* **REQUIRED ACTION**: Exactly the lines from the one with "A: It is predicted" through the end of the data below must be set down, and no pictures with them.

───── EXERCISE DATA

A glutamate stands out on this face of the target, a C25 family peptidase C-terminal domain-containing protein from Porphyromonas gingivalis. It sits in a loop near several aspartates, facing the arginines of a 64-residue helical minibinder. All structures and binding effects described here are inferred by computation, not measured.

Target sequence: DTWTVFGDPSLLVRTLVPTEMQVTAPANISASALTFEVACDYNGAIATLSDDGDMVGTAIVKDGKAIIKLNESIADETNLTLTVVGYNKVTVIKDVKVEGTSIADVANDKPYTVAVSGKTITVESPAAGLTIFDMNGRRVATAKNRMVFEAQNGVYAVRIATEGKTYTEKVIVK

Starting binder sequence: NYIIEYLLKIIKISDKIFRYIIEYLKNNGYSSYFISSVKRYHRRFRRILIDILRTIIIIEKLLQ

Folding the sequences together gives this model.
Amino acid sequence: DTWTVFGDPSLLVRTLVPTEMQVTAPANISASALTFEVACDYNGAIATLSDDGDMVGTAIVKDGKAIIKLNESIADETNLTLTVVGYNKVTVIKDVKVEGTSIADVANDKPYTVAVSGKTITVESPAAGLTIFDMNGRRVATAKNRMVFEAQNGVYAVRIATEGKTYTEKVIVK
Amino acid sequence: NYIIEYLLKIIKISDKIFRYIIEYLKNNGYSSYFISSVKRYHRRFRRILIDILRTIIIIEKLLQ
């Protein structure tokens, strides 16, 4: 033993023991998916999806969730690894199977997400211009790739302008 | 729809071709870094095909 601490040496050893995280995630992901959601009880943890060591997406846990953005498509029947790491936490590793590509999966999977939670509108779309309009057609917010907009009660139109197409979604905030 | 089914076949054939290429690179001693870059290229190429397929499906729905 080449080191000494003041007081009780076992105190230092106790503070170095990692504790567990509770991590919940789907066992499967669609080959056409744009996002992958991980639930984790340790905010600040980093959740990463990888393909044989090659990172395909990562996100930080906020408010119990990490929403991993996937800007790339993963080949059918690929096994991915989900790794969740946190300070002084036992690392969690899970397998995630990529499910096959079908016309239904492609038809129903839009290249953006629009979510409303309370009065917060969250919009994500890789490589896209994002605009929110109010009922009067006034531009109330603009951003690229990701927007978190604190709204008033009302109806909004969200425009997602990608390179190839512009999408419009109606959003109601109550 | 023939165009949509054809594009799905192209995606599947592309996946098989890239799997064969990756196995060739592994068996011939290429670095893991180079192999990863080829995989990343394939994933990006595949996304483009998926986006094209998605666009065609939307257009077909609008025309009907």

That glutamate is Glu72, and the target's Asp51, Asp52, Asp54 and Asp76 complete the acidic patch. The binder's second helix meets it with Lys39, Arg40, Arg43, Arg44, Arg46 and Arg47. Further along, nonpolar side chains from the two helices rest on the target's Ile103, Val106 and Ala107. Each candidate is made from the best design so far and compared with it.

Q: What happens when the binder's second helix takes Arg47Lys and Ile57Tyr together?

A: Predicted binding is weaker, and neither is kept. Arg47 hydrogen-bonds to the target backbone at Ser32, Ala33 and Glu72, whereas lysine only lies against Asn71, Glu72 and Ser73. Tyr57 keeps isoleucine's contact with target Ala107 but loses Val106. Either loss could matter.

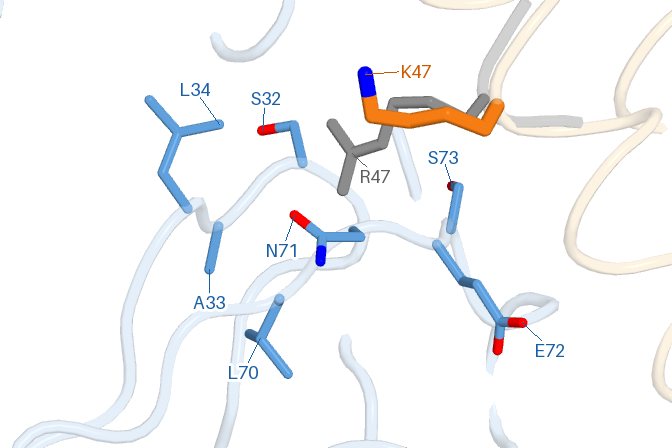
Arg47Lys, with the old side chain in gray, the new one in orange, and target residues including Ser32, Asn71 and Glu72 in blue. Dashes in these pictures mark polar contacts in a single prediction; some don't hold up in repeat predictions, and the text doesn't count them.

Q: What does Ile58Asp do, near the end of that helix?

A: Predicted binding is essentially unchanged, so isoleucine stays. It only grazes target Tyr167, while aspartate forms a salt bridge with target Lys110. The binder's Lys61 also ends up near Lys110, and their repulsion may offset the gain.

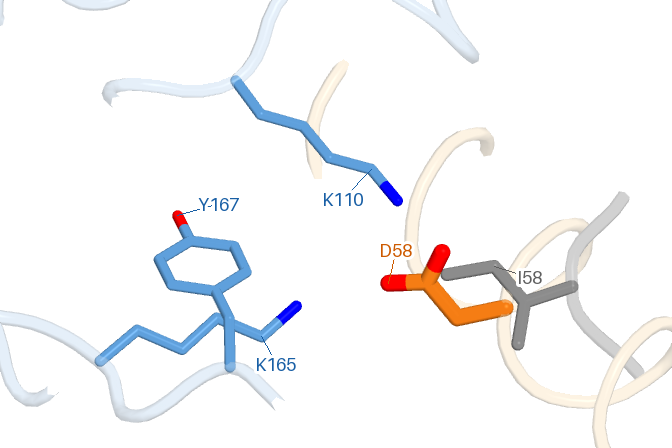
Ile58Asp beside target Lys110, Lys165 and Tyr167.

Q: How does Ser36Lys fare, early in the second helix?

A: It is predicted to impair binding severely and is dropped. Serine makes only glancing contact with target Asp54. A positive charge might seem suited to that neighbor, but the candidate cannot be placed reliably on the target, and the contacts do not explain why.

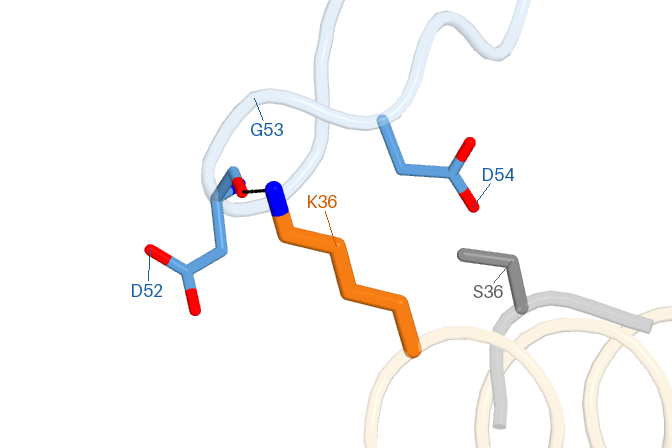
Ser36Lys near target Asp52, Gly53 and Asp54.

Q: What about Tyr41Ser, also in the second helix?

──────────

* **ANSWER BELOW**:
A: It is predicted to impair binding severely and is dropped. Serine makes only glancing contact with target Asp54. A positive charge might seem suited to that neighbor, but the candidate cannot be placed reliably on the target, and the contacts do not explain why.

Ser36Lys near target Asp52, Gly53 and Asp54.

Q: What about Tyr41Ser, also in the second helix?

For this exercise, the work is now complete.